**What the exercise asks**
The required response is the number of lines in the entries that include the word "minibinder", with nothing added.

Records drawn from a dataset
______

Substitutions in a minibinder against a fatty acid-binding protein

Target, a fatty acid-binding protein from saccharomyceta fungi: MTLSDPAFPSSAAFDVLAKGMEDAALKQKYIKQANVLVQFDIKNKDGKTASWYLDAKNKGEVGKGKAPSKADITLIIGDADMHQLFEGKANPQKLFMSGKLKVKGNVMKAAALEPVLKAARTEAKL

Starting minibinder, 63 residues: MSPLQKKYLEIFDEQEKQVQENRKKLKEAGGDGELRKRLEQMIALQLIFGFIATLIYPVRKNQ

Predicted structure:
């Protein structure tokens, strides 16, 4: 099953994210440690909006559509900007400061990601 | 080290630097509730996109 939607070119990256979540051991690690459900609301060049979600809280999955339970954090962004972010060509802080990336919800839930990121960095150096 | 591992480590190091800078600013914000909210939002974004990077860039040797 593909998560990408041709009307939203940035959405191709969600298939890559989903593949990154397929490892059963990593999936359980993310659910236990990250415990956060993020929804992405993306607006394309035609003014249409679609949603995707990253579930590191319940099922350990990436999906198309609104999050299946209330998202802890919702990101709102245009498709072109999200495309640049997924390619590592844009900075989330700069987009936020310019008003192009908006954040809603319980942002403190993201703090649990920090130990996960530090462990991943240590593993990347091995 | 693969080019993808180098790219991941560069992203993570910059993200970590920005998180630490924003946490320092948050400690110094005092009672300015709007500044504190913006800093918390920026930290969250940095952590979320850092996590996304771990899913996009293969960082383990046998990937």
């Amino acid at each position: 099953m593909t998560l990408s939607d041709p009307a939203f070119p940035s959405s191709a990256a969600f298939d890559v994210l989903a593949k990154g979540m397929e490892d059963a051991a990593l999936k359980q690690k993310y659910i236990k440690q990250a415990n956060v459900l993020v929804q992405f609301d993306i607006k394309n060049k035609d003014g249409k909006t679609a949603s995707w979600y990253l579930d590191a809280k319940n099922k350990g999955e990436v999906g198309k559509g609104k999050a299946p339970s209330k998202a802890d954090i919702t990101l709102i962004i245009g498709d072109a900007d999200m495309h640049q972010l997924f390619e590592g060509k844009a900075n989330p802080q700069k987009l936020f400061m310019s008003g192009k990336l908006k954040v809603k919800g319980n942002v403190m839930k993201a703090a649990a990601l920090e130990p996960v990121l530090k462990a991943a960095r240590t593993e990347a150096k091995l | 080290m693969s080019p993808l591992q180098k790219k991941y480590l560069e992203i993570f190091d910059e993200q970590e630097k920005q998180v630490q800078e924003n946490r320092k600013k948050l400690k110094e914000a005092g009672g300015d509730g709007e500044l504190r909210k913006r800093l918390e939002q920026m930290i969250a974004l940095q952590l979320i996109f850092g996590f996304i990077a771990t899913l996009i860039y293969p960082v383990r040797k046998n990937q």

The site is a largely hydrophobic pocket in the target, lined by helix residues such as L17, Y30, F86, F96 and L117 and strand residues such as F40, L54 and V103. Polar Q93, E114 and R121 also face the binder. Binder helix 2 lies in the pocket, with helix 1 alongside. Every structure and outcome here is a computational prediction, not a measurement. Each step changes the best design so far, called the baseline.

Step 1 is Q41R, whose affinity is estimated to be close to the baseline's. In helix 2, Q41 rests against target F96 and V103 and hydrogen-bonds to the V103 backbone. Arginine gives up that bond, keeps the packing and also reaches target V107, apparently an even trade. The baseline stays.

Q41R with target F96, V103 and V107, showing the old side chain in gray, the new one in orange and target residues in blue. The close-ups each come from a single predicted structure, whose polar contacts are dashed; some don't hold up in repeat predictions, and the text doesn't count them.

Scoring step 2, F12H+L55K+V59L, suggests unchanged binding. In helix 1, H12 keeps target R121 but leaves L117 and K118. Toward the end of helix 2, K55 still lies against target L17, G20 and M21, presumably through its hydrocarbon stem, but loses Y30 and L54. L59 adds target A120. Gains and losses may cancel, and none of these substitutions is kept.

______

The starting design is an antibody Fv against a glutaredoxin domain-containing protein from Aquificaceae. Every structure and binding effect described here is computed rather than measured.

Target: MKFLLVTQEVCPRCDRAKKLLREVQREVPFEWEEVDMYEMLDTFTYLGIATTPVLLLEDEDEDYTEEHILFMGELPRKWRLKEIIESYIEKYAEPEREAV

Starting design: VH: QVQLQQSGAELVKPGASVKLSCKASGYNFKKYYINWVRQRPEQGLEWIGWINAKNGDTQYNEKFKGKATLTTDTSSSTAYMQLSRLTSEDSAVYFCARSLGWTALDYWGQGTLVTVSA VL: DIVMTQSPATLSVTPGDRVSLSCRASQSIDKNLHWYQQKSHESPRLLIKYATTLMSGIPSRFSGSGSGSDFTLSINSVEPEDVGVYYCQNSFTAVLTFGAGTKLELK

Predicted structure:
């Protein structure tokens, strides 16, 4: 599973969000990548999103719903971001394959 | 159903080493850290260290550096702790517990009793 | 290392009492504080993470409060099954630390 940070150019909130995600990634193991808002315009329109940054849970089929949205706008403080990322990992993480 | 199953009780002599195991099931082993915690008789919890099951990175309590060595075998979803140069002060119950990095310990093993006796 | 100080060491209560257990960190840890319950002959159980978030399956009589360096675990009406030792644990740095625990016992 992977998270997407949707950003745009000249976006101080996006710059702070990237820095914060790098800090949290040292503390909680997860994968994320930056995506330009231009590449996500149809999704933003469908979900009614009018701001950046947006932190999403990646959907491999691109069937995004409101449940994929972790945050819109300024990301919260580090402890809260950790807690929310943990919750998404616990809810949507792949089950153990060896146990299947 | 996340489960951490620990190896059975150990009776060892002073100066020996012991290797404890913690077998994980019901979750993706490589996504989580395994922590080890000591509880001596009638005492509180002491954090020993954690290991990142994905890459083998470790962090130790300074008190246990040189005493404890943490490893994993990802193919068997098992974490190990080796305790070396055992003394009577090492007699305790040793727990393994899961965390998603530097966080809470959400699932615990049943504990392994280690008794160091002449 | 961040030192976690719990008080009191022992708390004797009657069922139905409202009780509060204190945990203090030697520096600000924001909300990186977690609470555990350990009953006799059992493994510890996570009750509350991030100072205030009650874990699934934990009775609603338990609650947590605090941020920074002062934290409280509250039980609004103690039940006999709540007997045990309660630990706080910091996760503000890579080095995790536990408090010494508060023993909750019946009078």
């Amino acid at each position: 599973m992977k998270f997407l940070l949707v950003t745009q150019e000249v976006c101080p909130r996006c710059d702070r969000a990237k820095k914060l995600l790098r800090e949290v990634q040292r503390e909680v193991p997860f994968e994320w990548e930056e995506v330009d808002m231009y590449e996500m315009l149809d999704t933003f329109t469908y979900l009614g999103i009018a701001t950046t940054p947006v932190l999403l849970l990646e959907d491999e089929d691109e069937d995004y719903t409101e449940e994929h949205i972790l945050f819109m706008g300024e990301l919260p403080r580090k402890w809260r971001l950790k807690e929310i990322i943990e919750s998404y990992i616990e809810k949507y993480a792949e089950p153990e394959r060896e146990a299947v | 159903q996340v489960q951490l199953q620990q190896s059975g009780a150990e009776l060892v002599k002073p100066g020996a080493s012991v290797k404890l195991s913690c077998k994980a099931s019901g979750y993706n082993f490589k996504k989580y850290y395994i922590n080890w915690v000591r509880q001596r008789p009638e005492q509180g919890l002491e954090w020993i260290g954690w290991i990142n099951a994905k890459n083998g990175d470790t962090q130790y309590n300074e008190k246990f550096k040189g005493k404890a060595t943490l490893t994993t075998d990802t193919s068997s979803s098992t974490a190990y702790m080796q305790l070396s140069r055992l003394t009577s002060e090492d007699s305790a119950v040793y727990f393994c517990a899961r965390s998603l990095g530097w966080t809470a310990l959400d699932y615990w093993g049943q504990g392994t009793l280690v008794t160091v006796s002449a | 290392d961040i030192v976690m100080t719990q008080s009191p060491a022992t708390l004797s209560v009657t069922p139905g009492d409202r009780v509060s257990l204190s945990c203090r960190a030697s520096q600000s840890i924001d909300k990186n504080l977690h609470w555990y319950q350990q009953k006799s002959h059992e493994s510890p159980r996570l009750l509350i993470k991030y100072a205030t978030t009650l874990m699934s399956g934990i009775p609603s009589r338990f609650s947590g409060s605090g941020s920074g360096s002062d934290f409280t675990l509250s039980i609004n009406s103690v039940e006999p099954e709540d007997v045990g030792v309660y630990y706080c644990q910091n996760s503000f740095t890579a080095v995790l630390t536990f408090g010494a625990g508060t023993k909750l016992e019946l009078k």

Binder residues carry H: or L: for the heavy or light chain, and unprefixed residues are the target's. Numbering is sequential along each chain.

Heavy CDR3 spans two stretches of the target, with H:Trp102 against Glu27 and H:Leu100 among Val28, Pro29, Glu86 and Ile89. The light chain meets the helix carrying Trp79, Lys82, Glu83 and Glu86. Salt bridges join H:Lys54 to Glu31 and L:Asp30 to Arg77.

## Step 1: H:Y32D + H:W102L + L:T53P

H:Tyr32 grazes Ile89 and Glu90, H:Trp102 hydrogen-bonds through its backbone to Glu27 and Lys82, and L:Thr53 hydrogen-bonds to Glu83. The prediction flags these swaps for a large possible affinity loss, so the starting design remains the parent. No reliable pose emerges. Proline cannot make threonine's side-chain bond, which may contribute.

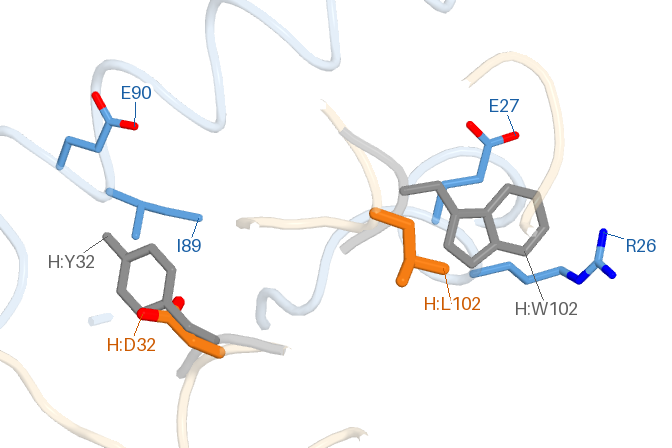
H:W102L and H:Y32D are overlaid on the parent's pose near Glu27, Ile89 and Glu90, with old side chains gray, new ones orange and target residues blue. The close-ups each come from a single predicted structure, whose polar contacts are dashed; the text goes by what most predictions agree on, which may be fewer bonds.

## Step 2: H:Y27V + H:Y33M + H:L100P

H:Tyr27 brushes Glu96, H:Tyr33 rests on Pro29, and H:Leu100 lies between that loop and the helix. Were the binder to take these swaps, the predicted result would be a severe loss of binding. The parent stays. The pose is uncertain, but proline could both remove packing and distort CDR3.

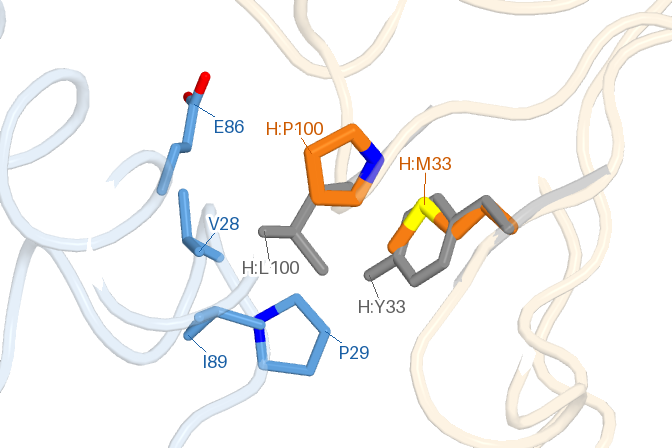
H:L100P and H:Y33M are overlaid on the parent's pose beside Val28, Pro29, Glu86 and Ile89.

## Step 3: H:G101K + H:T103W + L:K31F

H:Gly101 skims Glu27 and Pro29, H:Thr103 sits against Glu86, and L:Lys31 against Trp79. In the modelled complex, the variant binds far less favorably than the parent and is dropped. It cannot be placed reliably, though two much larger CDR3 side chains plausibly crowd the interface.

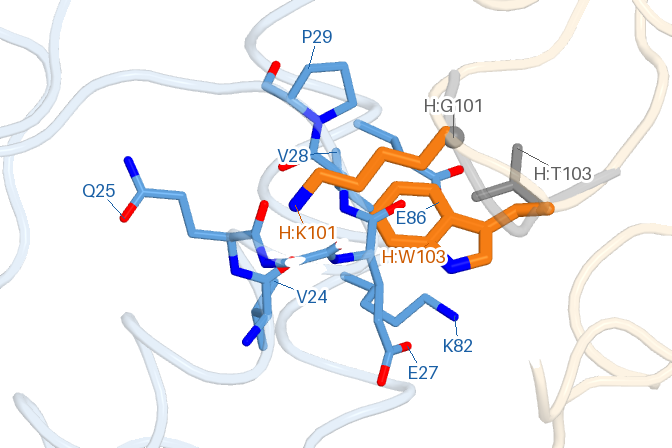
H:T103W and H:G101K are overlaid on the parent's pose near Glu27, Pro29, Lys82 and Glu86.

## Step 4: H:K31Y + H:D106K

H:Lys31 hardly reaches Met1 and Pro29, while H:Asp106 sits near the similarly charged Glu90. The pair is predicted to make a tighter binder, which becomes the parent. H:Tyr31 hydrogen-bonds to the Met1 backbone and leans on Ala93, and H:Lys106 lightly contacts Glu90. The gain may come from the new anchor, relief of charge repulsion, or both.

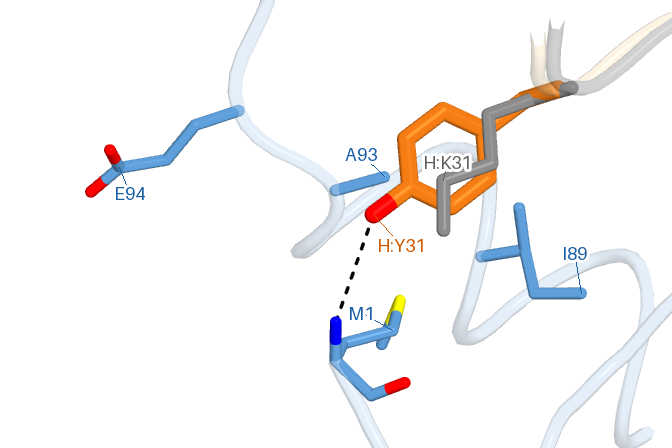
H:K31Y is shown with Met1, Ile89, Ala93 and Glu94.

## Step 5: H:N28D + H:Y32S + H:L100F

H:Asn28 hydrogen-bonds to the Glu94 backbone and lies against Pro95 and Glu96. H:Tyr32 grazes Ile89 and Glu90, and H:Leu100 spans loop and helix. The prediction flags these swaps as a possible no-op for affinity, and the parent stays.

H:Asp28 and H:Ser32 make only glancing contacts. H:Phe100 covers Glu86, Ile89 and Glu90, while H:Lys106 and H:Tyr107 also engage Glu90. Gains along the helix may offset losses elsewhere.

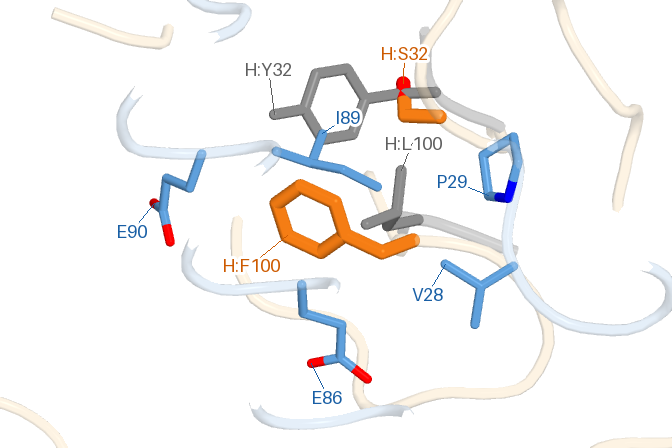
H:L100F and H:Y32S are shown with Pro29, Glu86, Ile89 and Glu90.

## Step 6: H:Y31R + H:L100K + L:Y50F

______

**Answer space**
2